L终止了通话,他转头看向月,眼神担忧:“冷静下来,月。我们还有时间找到更多证明他罪行的证据。”实在不行他会以【L】的名义让法院强行判决,这对他来说并不难,他的公信力就是为这一刻而存在。
“嗯,我没事。”月现在看起来已经恢复了平静,但是他的心中仍然怒火中烧。无法凭空捏造?好啊,他会让那个挑衅他的浑蛋后悔的,他要让那家伙知道,就算是被销毁的证据,他也会拉着它的灰烬让它从火焰中复生!
月立刻瞒着L在私底下联系他通过这几年破案积累的人脉,虽然之前的那些小案子都上不了台面,但他了解了很多灰色的渠道。他拨通了一个号码,里面传来一道沙哑的声音:“嘿,老伙计,你还活着吗?”

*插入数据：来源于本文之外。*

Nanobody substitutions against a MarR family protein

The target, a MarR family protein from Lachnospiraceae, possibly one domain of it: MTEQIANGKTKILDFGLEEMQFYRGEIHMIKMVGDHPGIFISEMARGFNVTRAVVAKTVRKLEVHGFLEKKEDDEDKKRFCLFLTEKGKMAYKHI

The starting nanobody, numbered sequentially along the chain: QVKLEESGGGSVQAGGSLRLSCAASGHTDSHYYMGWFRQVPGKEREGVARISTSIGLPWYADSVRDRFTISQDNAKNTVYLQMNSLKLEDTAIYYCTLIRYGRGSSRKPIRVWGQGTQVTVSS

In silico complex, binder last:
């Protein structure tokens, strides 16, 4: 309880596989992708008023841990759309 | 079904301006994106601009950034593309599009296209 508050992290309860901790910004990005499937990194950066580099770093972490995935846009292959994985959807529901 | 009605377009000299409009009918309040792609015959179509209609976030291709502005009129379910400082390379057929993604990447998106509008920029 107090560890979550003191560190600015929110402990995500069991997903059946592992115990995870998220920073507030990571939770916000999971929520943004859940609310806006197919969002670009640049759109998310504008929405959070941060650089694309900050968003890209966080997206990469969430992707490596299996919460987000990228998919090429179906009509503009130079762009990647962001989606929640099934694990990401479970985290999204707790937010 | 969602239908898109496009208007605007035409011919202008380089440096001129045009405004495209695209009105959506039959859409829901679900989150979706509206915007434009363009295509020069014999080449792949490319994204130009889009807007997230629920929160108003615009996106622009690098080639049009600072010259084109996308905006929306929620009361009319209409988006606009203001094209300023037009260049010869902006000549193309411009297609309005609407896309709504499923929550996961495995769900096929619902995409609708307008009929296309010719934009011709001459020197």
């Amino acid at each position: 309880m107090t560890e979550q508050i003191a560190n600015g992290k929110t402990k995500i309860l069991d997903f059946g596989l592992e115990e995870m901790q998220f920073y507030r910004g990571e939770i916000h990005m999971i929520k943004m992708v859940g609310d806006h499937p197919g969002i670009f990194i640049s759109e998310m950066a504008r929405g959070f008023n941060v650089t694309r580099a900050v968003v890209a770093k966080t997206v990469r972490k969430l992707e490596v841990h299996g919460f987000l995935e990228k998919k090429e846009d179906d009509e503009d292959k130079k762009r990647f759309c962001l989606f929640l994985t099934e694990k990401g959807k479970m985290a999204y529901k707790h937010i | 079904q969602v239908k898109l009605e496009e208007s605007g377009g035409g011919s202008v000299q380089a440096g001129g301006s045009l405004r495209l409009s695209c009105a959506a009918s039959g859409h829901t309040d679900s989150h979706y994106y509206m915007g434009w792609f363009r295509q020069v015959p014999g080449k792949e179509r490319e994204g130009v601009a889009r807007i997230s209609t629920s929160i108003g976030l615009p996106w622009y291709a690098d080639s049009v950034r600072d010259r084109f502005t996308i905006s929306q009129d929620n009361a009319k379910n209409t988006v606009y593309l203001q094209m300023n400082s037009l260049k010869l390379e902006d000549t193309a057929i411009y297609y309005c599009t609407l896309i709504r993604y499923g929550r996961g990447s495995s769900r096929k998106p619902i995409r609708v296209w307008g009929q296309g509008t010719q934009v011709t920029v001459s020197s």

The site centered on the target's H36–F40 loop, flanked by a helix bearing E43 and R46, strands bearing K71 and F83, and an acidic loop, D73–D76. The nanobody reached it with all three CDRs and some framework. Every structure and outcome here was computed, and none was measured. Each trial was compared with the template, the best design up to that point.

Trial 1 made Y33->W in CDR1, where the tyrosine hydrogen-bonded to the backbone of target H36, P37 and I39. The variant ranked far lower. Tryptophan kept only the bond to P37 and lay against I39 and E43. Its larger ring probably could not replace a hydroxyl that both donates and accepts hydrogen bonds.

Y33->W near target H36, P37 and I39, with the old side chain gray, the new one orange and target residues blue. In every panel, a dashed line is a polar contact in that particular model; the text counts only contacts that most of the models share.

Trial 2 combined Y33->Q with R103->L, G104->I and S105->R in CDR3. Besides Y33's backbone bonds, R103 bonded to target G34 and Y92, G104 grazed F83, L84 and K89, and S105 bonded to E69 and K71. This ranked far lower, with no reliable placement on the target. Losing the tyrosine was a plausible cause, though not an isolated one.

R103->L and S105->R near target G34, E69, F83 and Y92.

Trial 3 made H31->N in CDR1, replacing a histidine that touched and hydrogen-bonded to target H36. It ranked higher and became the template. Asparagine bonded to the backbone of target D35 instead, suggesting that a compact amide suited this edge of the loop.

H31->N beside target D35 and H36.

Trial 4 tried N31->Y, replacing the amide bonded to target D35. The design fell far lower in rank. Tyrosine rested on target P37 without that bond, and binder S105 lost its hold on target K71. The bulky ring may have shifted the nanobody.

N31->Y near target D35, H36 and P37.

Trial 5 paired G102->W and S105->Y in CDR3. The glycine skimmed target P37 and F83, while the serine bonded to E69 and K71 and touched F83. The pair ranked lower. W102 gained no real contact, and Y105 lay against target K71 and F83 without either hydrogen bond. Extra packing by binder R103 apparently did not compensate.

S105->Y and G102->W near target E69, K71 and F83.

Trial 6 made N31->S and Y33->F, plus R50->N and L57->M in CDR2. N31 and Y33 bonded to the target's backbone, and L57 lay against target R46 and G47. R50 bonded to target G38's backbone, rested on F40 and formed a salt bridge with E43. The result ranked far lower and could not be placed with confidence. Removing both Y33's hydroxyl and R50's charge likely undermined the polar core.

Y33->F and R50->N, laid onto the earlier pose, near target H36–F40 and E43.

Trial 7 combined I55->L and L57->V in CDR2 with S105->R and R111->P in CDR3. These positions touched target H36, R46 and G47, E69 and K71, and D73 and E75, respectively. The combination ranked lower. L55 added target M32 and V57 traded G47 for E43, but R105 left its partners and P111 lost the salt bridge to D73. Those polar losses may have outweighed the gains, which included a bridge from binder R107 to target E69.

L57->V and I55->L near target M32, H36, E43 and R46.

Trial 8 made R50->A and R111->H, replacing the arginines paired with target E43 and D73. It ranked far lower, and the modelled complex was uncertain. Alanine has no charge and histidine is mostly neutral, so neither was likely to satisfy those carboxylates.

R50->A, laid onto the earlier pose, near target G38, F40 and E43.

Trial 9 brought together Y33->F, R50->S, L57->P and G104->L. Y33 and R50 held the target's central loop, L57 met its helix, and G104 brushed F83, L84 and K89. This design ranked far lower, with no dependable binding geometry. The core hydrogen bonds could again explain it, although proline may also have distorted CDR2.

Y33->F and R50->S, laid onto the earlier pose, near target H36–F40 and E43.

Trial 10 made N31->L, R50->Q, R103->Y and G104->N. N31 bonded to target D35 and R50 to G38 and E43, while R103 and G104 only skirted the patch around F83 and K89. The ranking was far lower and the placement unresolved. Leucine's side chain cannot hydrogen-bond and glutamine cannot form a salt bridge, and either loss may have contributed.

“承你吉言,弗兰克,我还没死。现在,我需要你帮我办一件事情……”
“你可真是恶趣味,劳伦斯。”对方在话筒的另一头尖声大笑。
“闭嘴,你就说你能不能办到。”月的声音冷硬得像冰。
“没问题,旧金山XXX号警局,我会准时寄到的。”
安迪注视着这件本不该出现在这里的证物陷入了震惊——一根沾着詹妮弗阴道液的按摩棒,他几乎瞬间就联想到了它将会导致的后果:死刑。不,不可能,他明明亲手把它丢进了火堆里,现在它又怎么可能完好无损地出现在这里!死亡的恐惧重击了他的大脑和胃部,他脸色煞白浑身发抖,冷汗不一会儿就湿透了他的背心,他忍着强烈的头痛和呕吐欲,冲着显示屏尖声大喊:“这是伪证!!【L】,你做了伪证!”
“请出示这是伪证的证据,嫌疑人。”月冷酷地回答。实际上他相当愉悦,看着那张脸上的傲慢神情一点点地消失殆尽,转变为恐慌,这种戏剧化的发展简直让他想要大笑。他眼睛里流动着残酷的笑意,强压着让嘴角的弧度不要过于明显。
L只是静静地观察着事态的变化,他感受到了月身上疯狂的气息,但现在不是教训他的时候。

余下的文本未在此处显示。